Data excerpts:
::::::::

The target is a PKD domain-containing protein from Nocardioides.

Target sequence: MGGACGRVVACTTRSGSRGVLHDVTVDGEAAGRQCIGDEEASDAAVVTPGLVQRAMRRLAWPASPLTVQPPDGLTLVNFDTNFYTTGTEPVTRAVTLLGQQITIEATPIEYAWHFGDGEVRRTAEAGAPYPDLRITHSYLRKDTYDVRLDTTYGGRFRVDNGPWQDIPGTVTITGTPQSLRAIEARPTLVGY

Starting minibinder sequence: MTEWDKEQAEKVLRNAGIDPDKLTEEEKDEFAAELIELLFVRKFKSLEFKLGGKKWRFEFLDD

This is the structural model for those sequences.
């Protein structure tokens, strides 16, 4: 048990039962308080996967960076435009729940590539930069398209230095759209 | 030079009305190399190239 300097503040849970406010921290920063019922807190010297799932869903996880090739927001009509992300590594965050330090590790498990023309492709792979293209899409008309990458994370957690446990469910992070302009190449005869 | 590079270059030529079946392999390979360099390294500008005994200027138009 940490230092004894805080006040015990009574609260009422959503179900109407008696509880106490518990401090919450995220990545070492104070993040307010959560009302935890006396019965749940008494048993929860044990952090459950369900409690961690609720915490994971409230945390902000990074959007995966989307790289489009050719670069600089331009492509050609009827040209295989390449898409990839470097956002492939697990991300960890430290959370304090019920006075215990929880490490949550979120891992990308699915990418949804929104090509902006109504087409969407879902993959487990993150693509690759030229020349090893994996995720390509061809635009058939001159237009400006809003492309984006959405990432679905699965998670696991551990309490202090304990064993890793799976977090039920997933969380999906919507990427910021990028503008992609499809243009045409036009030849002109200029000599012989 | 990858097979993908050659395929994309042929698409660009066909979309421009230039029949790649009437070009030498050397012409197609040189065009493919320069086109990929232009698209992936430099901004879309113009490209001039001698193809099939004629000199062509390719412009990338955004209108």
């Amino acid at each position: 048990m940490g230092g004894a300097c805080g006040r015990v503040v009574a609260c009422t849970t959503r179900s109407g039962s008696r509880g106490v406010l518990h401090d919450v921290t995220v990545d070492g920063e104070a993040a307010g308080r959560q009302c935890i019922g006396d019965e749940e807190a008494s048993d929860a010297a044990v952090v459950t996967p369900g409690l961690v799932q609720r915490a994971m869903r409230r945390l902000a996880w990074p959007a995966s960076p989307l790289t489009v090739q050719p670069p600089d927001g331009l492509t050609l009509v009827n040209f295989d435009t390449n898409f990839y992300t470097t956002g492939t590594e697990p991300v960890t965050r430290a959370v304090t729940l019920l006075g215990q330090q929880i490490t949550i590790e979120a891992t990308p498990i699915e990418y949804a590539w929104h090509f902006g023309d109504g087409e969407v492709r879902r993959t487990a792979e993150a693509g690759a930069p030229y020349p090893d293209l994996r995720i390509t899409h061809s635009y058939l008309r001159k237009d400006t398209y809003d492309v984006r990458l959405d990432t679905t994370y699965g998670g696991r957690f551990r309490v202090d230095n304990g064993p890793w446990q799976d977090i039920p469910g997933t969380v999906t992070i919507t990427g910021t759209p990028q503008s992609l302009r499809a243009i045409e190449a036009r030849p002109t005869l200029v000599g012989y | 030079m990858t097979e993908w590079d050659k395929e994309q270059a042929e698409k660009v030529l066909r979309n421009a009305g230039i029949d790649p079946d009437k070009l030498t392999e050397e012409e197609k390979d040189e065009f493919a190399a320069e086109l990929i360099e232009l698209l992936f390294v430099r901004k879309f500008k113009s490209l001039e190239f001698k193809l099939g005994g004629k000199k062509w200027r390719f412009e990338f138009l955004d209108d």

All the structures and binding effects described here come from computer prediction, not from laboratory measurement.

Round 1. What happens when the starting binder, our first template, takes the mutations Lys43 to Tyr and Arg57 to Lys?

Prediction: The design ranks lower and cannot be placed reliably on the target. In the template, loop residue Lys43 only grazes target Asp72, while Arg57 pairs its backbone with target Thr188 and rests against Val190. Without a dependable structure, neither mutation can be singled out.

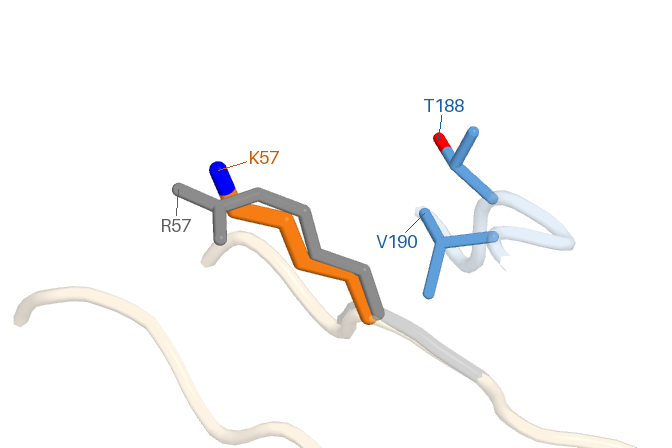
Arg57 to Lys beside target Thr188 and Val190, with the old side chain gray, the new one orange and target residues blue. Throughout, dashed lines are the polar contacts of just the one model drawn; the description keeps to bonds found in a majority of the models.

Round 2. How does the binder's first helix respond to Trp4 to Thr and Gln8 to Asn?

::::::::

What needs to be done: Which lines of the data contain the string "model"? Copy each of them.

Answer to the problem:
This is the structural model for those sequences.
Arg57 to Lys beside target Thr188 and Val190, with the old side chain gray, the new one orange and target residues blue. Throughout, dashed lines are the polar contacts of just the one model drawn; the description keeps to bonds found in a majority of the models.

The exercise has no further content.